The Day I Got a Black Eye

Whoa, it's Monday, and I totally didn't have a blog prepared.  So here's a short story from my youth.  Hopefully Sweet D will stay asleep long enough for me to get it typed out.

I've always been a considerate person.  I was the middle child, with brothers on either side, and I think that, combined with my anxiety disorder, has made me very sensitive to other people.  It also made me terrified of conflict.  Mostly because "conflict" with my older brother usually meant fist fights - which weren't so bad in and of themselves (I knew how to stick up for myself, at least), but my parents' solution to our fighting was to lock us together in the tiny half bath in the hallway until we could hug for twenty seconds (the arbitrary time limit necessary to reflect forgiveness, love, and a willingness to get along in the future).  It was awful.  We'd sit there and stew for upwards of 30 minutes, filling the bathroom with an excessive air of loathing until we could finally agree to endure the "hug of freedom" without biting or pulling each other's hair.

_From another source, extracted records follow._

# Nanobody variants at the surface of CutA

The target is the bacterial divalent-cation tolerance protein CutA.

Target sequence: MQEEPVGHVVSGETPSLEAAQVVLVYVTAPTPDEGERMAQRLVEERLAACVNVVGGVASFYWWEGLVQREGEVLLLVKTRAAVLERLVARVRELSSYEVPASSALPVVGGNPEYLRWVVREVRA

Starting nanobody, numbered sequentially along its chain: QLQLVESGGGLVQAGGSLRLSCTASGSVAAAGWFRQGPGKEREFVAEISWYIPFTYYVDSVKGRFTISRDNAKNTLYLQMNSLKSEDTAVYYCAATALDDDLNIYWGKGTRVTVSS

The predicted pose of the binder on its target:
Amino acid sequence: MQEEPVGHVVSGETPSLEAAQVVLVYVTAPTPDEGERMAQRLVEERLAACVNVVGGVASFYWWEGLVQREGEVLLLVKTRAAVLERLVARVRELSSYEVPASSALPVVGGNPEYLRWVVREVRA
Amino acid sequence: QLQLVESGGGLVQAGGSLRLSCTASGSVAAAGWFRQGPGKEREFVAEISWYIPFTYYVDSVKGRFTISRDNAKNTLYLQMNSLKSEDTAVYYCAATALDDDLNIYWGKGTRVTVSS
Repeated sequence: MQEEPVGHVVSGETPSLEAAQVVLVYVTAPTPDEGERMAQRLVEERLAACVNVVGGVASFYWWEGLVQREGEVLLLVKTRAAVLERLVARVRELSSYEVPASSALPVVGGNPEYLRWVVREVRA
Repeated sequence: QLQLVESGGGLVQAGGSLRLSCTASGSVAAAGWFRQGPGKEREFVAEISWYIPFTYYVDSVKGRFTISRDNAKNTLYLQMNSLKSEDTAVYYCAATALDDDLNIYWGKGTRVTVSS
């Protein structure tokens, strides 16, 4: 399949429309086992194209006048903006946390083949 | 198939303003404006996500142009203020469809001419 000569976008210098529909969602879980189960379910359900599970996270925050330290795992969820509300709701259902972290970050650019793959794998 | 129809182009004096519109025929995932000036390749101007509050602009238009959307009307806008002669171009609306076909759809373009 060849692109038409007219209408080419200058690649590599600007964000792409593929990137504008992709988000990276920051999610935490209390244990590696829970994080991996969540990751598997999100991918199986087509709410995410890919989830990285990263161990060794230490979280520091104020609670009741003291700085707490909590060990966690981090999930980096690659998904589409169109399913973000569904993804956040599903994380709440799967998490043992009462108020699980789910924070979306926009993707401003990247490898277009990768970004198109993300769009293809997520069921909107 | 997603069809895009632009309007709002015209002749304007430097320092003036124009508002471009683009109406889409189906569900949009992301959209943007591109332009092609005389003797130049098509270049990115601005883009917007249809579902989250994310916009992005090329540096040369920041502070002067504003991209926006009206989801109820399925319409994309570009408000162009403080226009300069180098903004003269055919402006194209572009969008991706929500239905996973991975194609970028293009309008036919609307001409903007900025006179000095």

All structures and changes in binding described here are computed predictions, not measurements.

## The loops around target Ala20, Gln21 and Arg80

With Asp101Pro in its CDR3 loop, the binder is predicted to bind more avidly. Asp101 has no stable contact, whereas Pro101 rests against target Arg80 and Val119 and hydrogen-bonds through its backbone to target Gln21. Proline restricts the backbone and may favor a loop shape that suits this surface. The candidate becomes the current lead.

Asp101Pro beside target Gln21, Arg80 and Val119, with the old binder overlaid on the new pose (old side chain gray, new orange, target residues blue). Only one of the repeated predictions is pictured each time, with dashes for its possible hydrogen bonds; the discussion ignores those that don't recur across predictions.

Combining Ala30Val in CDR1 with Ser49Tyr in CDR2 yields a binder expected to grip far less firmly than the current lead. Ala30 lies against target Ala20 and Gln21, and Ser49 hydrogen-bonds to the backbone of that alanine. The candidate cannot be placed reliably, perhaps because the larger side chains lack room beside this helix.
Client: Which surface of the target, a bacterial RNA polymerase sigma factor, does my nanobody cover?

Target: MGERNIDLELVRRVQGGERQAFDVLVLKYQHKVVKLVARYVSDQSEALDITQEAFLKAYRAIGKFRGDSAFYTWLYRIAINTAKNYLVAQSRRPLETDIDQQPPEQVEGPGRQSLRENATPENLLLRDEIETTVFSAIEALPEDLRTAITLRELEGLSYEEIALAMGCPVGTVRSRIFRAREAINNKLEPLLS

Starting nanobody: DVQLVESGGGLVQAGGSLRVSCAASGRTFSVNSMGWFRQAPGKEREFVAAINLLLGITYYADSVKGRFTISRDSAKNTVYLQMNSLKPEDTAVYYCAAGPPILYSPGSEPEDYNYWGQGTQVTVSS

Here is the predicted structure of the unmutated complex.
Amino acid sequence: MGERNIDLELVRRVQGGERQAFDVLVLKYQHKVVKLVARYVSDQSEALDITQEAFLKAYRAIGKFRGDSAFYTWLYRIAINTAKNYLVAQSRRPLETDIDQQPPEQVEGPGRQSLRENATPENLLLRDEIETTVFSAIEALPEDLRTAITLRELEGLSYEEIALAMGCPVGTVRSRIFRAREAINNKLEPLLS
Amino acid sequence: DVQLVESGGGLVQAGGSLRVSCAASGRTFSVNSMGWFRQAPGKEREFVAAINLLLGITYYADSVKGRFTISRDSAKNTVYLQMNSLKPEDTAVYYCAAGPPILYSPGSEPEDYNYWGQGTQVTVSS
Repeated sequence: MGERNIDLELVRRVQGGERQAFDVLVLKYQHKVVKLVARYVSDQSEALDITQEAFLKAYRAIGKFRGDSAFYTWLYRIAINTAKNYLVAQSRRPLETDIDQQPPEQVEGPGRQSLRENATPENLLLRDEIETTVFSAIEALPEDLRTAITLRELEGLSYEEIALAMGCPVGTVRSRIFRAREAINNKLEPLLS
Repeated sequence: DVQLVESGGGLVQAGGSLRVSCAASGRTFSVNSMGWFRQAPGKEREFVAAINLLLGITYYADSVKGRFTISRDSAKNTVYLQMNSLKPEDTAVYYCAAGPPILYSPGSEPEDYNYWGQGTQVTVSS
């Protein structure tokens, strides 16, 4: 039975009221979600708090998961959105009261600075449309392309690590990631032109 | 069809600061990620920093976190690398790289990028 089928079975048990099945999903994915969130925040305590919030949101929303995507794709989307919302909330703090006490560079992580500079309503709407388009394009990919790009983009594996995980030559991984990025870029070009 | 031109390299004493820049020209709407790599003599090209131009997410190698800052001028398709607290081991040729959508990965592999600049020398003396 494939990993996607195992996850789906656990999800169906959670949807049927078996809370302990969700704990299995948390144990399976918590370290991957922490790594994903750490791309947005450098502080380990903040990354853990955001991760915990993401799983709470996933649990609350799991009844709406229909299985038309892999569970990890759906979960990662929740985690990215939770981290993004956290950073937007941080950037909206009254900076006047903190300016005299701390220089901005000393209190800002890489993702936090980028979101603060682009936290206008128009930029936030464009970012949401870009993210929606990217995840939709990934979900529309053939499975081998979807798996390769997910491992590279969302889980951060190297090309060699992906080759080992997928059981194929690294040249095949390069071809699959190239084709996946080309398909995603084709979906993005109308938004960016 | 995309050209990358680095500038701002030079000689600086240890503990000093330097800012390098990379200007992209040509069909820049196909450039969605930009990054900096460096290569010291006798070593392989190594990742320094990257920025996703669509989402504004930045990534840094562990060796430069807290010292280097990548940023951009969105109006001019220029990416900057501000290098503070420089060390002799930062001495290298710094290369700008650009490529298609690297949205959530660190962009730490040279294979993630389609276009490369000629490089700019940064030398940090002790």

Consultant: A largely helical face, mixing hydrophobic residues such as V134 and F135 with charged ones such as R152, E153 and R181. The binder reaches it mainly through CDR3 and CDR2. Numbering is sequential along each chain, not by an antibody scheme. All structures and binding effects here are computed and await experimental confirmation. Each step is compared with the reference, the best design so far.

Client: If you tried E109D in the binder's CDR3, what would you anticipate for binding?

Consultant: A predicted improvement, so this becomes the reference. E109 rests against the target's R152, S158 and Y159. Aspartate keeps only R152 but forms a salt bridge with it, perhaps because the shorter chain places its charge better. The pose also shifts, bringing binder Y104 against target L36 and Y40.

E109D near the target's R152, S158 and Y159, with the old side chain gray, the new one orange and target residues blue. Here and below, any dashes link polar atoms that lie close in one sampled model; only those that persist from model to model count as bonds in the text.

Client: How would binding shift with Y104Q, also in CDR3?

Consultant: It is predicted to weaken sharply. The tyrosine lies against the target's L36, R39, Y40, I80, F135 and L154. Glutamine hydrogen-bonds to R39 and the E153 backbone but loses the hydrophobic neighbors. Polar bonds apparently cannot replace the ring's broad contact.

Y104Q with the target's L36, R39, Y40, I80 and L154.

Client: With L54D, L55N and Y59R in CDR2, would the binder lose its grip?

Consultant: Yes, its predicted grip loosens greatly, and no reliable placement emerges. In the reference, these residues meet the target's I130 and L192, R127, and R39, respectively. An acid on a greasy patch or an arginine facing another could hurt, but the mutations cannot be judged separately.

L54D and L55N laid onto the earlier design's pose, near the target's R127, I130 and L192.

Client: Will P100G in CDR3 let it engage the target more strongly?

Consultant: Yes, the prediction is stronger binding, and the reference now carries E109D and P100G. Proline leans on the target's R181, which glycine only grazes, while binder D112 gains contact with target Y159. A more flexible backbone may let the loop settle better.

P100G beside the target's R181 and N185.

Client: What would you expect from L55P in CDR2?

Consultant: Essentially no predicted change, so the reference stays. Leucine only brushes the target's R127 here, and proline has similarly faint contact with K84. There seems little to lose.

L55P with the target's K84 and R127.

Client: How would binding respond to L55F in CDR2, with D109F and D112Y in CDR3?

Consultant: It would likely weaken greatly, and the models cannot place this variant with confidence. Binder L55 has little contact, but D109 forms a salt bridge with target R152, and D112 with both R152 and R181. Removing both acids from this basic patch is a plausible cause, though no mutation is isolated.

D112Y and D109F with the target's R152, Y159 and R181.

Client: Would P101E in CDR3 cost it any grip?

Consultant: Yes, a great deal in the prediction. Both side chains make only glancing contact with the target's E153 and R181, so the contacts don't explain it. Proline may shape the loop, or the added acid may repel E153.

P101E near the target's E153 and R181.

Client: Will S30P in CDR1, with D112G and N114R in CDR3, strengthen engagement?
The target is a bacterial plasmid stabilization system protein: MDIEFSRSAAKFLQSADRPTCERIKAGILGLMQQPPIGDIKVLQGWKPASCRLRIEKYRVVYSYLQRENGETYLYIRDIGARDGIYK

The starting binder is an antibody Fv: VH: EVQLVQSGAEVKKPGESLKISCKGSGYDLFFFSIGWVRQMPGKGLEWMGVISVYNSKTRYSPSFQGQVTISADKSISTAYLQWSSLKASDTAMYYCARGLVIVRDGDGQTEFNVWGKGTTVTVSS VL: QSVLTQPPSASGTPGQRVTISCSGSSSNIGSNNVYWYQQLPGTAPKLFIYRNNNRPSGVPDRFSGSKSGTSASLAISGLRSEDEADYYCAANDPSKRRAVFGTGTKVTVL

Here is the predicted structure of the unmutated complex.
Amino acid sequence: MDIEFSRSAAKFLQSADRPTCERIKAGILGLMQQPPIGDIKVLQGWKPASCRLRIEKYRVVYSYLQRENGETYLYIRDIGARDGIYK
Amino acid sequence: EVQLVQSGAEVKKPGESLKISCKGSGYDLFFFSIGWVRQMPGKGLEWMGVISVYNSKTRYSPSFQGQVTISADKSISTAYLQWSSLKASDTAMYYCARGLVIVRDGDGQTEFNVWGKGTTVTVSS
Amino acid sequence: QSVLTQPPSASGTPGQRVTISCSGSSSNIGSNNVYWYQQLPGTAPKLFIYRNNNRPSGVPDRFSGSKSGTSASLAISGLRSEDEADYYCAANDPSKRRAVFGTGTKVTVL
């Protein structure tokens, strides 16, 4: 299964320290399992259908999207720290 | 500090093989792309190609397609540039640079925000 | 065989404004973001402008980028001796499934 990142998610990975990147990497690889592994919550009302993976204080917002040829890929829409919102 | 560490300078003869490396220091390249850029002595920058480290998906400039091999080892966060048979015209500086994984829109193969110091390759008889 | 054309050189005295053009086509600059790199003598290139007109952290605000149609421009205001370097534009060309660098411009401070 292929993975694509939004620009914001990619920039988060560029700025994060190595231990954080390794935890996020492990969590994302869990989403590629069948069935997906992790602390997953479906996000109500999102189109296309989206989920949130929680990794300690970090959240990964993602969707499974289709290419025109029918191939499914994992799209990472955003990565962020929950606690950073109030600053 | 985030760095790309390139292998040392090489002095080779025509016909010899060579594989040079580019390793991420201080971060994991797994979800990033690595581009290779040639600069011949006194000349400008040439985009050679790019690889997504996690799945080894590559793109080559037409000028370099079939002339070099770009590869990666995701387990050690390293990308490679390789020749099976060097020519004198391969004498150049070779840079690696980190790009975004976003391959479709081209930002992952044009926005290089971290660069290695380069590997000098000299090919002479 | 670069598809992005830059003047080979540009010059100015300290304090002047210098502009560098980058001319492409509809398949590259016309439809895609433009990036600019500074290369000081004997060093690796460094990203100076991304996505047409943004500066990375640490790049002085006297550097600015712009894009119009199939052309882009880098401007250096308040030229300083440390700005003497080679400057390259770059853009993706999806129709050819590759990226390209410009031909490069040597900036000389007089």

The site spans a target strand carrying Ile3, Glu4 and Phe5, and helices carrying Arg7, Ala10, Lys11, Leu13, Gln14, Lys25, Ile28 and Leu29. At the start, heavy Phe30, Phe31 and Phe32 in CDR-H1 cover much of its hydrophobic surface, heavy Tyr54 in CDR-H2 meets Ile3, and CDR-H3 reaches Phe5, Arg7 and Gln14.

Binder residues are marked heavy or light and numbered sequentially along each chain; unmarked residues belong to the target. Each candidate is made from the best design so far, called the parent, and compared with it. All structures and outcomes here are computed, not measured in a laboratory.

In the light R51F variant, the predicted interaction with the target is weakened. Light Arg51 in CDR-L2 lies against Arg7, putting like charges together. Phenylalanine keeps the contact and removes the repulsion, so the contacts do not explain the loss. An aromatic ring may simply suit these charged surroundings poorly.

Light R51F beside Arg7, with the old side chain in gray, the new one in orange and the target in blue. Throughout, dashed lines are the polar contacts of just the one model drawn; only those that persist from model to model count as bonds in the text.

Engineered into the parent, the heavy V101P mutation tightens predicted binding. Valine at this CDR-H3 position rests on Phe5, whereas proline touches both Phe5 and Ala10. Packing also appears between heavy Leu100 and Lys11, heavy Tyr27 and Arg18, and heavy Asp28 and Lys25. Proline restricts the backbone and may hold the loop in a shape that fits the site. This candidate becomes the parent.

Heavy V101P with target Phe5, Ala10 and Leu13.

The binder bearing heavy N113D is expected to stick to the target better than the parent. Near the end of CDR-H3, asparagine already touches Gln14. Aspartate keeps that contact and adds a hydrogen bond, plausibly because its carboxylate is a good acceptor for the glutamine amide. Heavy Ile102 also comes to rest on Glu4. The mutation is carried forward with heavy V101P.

So I (nervously) started Kindergarten.  My teacher was Mrs. Sturm.  I'll remember her name forever (and not because, when we moved back to South Dakota, I ended up going to high school with her daughter), but because of this incident.  There is no warmth in my heart for this woman.

I was in afternoon Kindergarten, so we got to school right when the older kids were finishing lunch.  Everyone was out at recess when we'd get dropped off, and if we got there early, we could run around the school yard for a bit, too, until the bell rang.

One of my first days of Kindergarten (or maybe it was in the middle or the end; I honestly can't remember, but it feels to me like my entire year of Mrs. Sturm was tainted by this moment, so my impression is that it happened early in the year), I got to school early and was playing in the school yard for a few minutes when the bell rang.  I knew we weren't supposed to run, so I was walking quickly to get in line (the rest of my class seemed like they were already lined up, and I was terrified I would get in trouble if I didn't get there soon).  I remember seeing them all lined up against the brick wall, waiting to walk inside in single file, with Mrs. Sturm at the head of the line.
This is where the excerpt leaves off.